Images excluded, repeat each entry below exactly.

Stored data
==*==

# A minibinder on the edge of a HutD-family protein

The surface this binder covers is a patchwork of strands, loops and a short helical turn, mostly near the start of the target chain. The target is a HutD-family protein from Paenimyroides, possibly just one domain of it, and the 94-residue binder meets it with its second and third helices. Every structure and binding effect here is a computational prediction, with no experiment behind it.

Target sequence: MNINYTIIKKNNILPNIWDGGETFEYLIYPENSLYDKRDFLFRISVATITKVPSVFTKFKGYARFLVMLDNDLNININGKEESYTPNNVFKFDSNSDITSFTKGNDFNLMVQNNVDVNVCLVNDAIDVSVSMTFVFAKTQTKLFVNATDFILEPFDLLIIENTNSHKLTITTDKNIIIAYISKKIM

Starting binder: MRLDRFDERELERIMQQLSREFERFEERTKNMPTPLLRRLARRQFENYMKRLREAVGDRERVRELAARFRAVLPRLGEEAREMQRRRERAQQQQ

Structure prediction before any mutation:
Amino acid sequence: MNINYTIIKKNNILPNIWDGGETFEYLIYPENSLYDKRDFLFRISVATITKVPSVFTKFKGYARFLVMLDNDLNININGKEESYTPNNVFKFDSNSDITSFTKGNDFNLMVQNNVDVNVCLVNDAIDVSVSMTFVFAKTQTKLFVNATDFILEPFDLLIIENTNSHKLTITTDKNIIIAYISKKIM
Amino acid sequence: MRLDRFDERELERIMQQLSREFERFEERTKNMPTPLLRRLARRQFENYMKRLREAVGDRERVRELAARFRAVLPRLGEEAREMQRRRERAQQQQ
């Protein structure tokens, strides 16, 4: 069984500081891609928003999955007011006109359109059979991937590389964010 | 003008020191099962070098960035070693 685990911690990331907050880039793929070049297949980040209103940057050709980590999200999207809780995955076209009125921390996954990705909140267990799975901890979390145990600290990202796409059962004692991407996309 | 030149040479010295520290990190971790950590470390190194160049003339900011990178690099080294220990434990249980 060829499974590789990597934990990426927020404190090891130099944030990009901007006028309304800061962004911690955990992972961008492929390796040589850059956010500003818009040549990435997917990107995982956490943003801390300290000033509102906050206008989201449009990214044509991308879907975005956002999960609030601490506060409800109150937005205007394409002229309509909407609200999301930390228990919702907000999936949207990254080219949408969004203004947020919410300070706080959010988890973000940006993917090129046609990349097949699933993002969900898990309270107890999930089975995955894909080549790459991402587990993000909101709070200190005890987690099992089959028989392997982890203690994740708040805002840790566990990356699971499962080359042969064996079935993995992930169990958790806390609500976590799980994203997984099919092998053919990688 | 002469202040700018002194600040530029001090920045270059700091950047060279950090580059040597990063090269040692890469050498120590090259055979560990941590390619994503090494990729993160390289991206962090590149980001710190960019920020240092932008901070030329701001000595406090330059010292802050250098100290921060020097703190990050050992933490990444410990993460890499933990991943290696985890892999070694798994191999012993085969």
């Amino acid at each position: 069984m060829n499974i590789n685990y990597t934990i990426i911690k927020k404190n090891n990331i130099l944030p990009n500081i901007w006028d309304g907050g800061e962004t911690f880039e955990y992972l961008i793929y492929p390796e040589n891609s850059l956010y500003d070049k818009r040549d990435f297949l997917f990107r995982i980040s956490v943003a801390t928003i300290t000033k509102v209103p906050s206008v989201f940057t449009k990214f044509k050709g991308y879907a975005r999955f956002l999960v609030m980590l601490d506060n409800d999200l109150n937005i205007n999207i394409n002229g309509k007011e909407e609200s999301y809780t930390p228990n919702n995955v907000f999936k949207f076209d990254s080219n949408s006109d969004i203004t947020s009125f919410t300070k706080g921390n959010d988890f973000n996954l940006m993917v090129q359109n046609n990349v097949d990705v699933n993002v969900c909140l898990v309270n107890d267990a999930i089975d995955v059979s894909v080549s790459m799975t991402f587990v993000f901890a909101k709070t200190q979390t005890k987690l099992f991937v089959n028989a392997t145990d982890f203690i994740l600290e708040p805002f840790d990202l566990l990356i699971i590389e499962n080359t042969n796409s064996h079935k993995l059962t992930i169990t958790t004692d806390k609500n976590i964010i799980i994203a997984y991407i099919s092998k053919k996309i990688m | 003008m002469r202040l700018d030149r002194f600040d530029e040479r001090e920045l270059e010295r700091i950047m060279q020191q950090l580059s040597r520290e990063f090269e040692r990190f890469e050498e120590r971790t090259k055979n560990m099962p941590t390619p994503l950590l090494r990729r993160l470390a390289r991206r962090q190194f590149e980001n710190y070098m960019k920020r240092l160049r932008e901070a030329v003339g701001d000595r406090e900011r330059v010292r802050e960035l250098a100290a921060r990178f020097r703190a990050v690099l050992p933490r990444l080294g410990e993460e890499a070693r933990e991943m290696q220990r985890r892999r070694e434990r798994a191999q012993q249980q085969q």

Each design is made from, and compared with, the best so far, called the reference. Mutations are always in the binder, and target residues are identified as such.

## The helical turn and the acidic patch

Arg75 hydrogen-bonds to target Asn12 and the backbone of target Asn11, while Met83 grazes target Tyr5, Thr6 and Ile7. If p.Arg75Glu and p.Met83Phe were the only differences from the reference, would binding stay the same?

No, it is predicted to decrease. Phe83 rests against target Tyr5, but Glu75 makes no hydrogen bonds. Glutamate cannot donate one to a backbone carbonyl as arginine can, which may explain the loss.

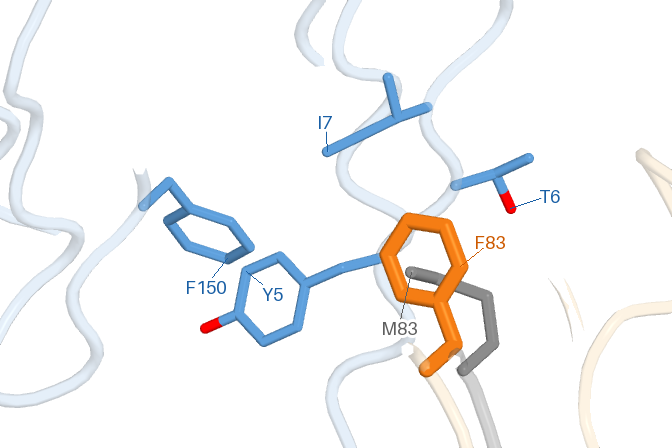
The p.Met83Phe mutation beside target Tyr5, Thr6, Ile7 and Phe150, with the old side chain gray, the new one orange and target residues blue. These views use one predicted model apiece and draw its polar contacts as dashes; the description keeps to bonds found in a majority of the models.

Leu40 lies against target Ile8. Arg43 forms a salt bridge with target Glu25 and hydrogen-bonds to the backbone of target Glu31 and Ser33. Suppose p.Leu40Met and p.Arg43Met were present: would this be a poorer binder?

==*==

* [Solution]:
# A minibinder on the edge of a HutD-family protein

The surface this binder covers is a patchwork of strands, loops and a short helical turn, mostly near the start of the target chain. The target is a HutD-family protein from Paenimyroides, possibly just one domain of it, and the 94-residue binder meets it with its second and third helices. Every structure and binding effect here is a computational prediction, with no experiment behind it.

Target sequence: MNINYTIIKKNNILPNIWDGGETFEYLIYPENSLYDKRDFLFRISVATITKVPSVFTKFKGYARFLVMLDNDLNININGKEESYTPNNVFKFDSNSDITSFTKGNDFNLMVQNNVDVNVCLVNDAIDVSVSMTFVFAKTQTKLFVNATDFILEPFDLLIIENTNSHKLTITTDKNIIIAYISKKIM

Starting binder: MRLDRFDERELERIMQQLSREFERFEERTKNMPTPLLRRLARRQFENYMKRLREAVGDRERVRELAARFRAVLPRLGEEAREMQRRRERAQQQQ

Structure prediction before any mutation:
Amino acid sequence: MNINYTIIKKNNILPNIWDGGETFEYLIYPENSLYDKRDFLFRISVATITKVPSVFTKFKGYARFLVMLDNDLNININGKEESYTPNNVFKFDSNSDITSFTKGNDFNLMVQNNVDVNVCLVNDAIDVSVSMTFVFAKTQTKLFVNATDFILEPFDLLIIENTNSHKLTITTDKNIIIAYISKKIM
Amino acid sequence: MRLDRFDERELERIMQQLSREFERFEERTKNMPTPLLRRLARRQFENYMKRLREAVGDRERVRELAARFRAVLPRLGEEAREMQRRRERAQQQQ
């Protein structure tokens, strides 16, 4: 069984500081891609928003999955007011006109359109059979991937590389964010 | 003008020191099962070098960035070693 685990911690990331907050880039793929070049297949980040209103940057050709980590999200999207809780995955076209009125921390996954990705909140267990799975901890979390145990600290990202796409059962004692991407996309 | 030149040479010295520290990190971790950590470390190194160049003339900011990178690099080294220990434990249980 060829499974590789990597934990990426927020404190090891130099944030990009901007006028309304800061962004911690955990992972961008492929390796040589850059956010500003818009040549990435997917990107995982956490943003801390300290000033509102906050206008989201449009990214044509991308879907975005956002999960609030601490506060409800109150937005205007394409002229309509909407609200999301930390228990919702907000999936949207990254080219949408969004203004947020919410300070706080959010988890973000940006993917090129046609990349097949699933993002969900898990309270107890999930089975995955894909080549790459991402587990993000909101709070200190005890987690099992089959028989392997982890203690994740708040805002840790566990990356699971499962080359042969064996079935993995992930169990958790806390609500976590799980994203997984099919092998053919990688 | 002469202040700018002194600040530029001090920045270059700091950047060279950090580059040597990063090269040692890469050498120590090259055979560990941590390619994503090494990729993160390289991206962090590149980001710190960019920020240092932008901070030329701001000595406090330059010292802050250098100290921060020097703190990050050992933490990444410990993460890499933990991943290696985890892999070694798994191999012993085969």
């Amino acid at each position: 069984m060829n499974i590789n685990y990597t934990i990426i911690k927020k404190n090891n990331i130099l944030p990009n500081i901007w006028d309304g907050g800061e962004t911690f880039e955990y992972l961008i793929y492929p390796e040589n891609s850059l956010y500003d070049k818009r040549d990435f297949l997917f990107r995982i980040s956490v943003a801390t928003i300290t000033k509102v209103p906050s206008v989201f940057t449009k990214f044509k050709g991308y879907a975005r999955f956002l999960v609030m980590l601490d506060n409800d999200l109150n937005i205007n999207i394409n002229g309509k007011e909407e609200s999301y809780t930390p228990n919702n995955v907000f999936k949207f076209d990254s080219n949408s006109d969004i203004t947020s009125f919410t300070k706080g921390n959010d988890f973000n996954l940006m993917v090129q359109n046609n990349v097949d990705v699933n993002v969900c909140l898990v309270n107890d267990a999930i089975d995955v059979s894909v080549s790459m799975t991402f587990v993000f901890a909101k709070t200190q979390t005890k987690l099992f991937v089959n028989a392997t145990d982890f203690i994740l600290e708040p805002f840790d990202l566990l990356i699971i590389e499962n080359t042969n796409s064996h079935k993995l059962t992930i169990t958790t004692d806390k609500n976590i964010i799980i994203a997984y991407i099919s092998k053919k996309i990688m | 003008m002469r202040l700018d030149r002194f600040d530029e040479r001090e920045l270059e010295r700091i950047m060279q020191q950090l580059s040597r520290e990063f090269e040692r990190f890469e050498e120590r971790t090259k055979n560990m099962p941590t390619p994503l950590l090494r990729r993160l470390a390289r991206r962090q190194f590149e980001n710190y070098m960019k920020r240092l160049r932008e901070a030329v003339g701001d000595r406090e900011r330059v010292r802050e960035l250098a100290a921060r990178f020097r703190a990050v690099l050992p933490r990444l080294g410990e993460e890499a070693r933990e991943m290696q220990r985890r892999r070694e434990r798994a191999q012993q249980q085969q």

Each design is made from, and compared with, the best so far, called the reference. Mutations are always in the binder, and target residues are identified as such.

## The helical turn and the acidic patch

Arg75 hydrogen-bonds to target Asn12 and the backbone of target Asn11, while Met83 grazes target Tyr5, Thr6 and Ile7. If p.Arg75Glu and p.Met83Phe were the only differences from the reference, would binding stay the same?

No, it is predicted to decrease. Phe83 rests against target Tyr5, but Glu75 makes no hydrogen bonds. Glutamate cannot donate one to a backbone carbonyl as arginine can, which may explain the loss.

The p.Met83Phe mutation beside target Tyr5, Thr6, Ile7 and Phe150, with the old side chain gray, the new one orange and target residues blue. These views use one predicted model apiece and draw its polar contacts as dashes; the description keeps to bonds found in a majority of the models.

Leu40 lies against target Ile8. Arg43 forms a salt bridge with target Glu25 and hydrogen-bonds to the backbone of target Glu31 and Ser33. Suppose p.Leu40Met and p.Arg43Met were present: would this be a poorer binder?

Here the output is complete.